Some species have significant cultural importance. The ahuehuete (Taxodium mucronatum) is the national tree of Mexico. Coast redwood and giant sequoia were jointly designated the state tree of California, and are major tourist attractions where they grow naturally. Parks such as Redwood National and State Parks and Giant Sequoia National Monument protect almost half the remaining stands of Coast Redwoods and Giant sequoias. Bald cypress is the state tree of Louisiana. Bald cypress, often festooned with Spanish moss, of southern swamps are another tourist attraction. They can be seen at Big Cypress National Preserve in Florida. Bald cypress "knees" are often sold as souvenirs, made into lamps, or carved to make folk art. Monterey cypresses are often visited by tourists and photographers, particularly a tree known as the Lone Cypress.

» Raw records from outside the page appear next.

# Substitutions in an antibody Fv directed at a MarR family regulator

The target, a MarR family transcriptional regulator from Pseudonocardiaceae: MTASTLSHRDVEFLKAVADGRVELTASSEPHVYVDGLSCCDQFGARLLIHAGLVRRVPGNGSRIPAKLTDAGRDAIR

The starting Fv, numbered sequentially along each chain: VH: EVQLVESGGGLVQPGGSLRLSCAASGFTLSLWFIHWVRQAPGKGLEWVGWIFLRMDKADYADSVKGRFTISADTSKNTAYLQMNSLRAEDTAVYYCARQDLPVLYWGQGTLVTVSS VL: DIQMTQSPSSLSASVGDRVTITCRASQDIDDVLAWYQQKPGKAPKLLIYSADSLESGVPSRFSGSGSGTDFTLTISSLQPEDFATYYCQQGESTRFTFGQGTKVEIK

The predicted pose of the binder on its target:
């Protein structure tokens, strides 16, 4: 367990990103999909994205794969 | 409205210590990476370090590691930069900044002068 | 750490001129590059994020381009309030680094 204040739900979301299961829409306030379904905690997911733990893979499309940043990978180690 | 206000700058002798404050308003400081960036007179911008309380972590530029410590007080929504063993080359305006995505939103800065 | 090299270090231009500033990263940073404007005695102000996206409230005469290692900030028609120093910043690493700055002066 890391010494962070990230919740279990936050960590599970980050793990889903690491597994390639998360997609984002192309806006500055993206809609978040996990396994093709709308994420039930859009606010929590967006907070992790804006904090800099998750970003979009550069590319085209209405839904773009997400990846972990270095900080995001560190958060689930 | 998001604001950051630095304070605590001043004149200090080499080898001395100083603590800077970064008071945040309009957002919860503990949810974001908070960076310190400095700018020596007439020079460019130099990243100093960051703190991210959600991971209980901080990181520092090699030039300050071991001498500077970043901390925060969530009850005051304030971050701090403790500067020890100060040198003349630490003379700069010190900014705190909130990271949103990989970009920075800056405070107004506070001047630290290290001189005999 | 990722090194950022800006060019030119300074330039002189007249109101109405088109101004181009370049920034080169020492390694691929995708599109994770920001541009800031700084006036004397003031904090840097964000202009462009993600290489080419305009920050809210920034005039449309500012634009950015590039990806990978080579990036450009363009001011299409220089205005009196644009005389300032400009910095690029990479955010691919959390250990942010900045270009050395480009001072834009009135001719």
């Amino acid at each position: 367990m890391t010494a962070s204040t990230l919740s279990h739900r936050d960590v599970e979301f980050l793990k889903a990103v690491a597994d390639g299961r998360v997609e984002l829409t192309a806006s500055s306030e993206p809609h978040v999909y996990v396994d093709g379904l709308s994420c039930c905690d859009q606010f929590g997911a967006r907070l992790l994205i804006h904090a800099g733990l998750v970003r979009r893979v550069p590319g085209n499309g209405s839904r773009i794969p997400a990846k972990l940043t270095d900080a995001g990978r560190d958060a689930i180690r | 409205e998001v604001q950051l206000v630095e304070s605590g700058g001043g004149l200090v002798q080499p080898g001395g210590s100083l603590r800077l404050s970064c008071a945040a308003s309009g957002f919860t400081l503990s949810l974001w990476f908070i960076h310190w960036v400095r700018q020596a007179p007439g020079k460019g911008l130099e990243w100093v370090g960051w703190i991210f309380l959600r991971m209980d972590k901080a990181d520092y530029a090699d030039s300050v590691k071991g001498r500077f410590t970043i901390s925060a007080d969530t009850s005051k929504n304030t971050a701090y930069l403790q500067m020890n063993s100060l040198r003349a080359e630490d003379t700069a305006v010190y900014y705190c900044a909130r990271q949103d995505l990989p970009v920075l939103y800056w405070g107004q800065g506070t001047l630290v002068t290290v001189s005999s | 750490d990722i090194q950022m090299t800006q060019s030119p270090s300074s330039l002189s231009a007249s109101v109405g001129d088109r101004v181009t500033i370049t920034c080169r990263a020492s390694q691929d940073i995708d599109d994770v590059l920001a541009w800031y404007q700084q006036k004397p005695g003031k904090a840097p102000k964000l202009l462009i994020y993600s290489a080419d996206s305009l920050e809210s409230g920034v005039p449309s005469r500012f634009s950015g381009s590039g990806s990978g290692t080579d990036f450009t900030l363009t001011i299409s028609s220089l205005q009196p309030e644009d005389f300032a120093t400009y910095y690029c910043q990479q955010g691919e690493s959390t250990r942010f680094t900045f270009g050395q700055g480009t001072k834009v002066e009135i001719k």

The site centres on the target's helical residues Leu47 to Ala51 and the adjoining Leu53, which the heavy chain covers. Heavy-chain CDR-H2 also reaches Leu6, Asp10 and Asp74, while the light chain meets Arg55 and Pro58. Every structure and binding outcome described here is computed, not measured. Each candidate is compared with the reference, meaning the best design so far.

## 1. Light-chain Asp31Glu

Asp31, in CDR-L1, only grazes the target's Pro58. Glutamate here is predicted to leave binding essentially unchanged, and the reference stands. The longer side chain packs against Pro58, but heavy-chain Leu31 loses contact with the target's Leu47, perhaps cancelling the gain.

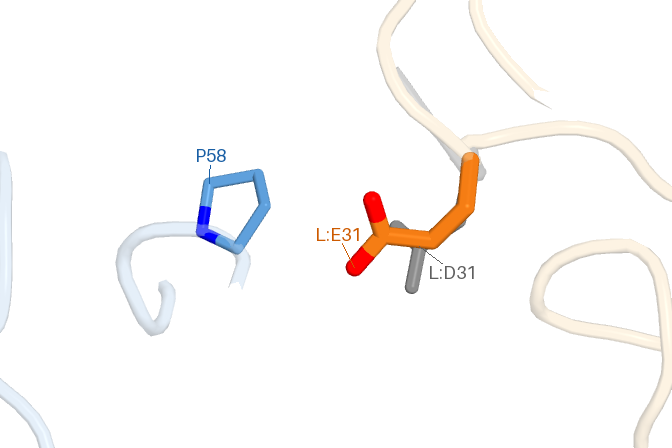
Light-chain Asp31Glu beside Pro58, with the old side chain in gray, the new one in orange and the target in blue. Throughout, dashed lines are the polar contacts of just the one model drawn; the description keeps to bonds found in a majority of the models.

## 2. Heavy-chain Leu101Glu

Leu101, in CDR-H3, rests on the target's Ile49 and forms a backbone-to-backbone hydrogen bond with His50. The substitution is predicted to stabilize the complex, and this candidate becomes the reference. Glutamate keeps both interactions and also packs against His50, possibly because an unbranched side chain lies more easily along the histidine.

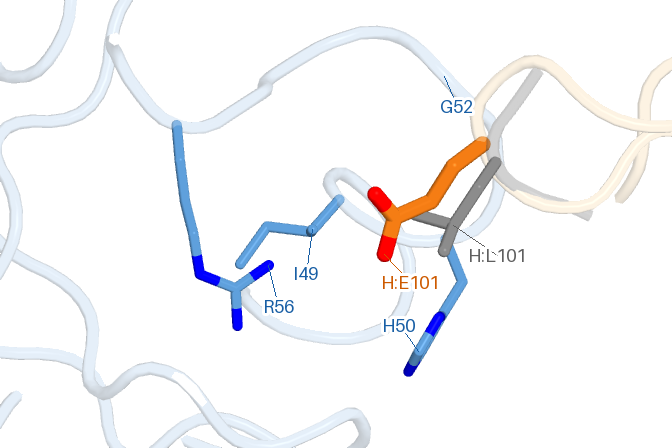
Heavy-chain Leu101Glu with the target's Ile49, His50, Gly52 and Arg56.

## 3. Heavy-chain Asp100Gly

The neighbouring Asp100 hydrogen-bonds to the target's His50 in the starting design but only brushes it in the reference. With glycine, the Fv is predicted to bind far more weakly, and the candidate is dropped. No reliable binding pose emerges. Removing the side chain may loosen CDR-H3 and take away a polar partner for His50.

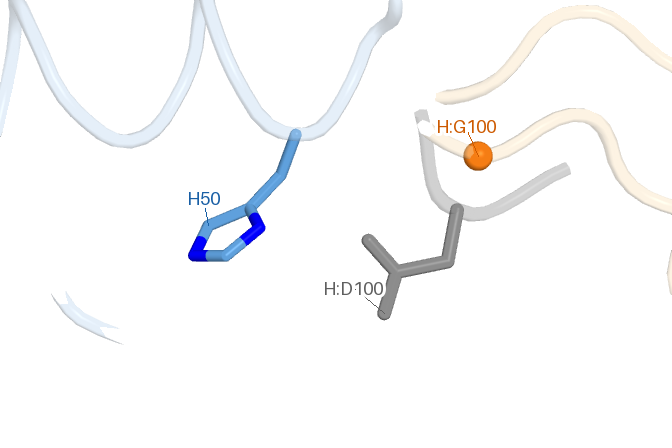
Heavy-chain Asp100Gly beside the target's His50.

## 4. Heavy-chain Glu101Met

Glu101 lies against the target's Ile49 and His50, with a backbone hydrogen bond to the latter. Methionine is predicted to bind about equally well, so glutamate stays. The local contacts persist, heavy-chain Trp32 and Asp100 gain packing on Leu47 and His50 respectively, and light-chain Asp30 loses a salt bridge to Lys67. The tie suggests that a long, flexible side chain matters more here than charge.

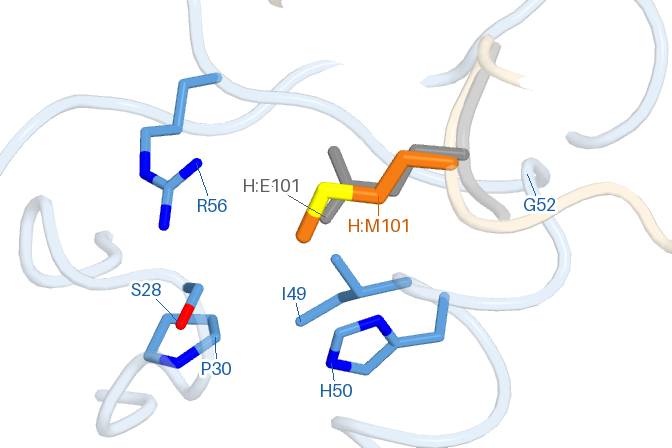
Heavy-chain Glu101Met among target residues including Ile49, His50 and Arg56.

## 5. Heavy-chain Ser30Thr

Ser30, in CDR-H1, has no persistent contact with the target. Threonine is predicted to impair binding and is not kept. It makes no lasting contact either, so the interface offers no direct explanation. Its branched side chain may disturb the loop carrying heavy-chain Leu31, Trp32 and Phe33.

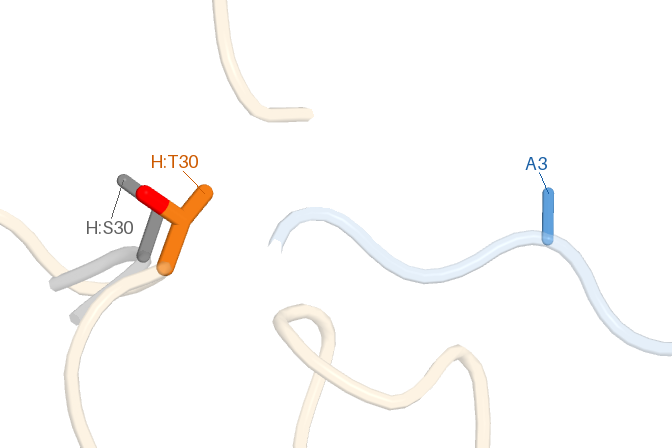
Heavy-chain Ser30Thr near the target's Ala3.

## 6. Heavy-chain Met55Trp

The fleshy cones of Juniperus communis are used to flavour gin.

Native Americans and early European explorers used Thuja leaves as a cure for scurvy. Distillation of Fokienia roots produces an essential oil called pemou oil used in medicine and cosmetics.

==Chemistry==
The Cupressaceae trees contain a wide range of extractives, especially terpenes and terpenoids, both of which have strong and often pleasant odors.

The heartwood, bark and leaves are the tree parts richest in terpenes. Some of these compounds are widely distributed in other trees as well, and some are typical for Cupressaceae family. The most known terpenoids found in conifers are sesquiterpenoids, diterpenes and tropolones. Diterpenes are commonly found in different types of conifers and are not typical for this family. Some sesquiterpenoids (e.g. bisabolanes, cubenanes, guaianes, ylanganes, himachalanes, longifolanes, longibornanes, longipinanes, cedranes, thujopsanes) also present in Pinaceae, Podocarpaceae and Taxodiaceae. Meanwhile, chamigranes, cuparanes, widdranes and acoranes are more distinctive for Cupressaceae. Tropolone derivatives, such as nootkatin, chanootin, thujaplicinol and hinokitiol are particularly characteristic for Cupressaceae.

==Disease vectors==
Several genera are an alternate host of Gymnosporangium rust, which damages apples and other related trees in the subfamily Maloideae.

==Allergenicity==
The pollen of many genera of Cupressaceae is allergenic, causing major hay fever problems in areas where they are abundant, most notably by Cryptomeria japonica (sugi) pollen in Japan. Highly allergenic species of cypress with an OPALS allergy scale rating of 8 out of 10 or higher include: Taxodium, Cupressus, Callitris, Chamaecyparis, and the males and monoicous variants of Austrocedrus and Widdringtonia. However, the females of some species have a very low potential for causing allergies (an OPALS allergy scale rating of 2 or lower) including Austrocedrus females and Widdringtonia females.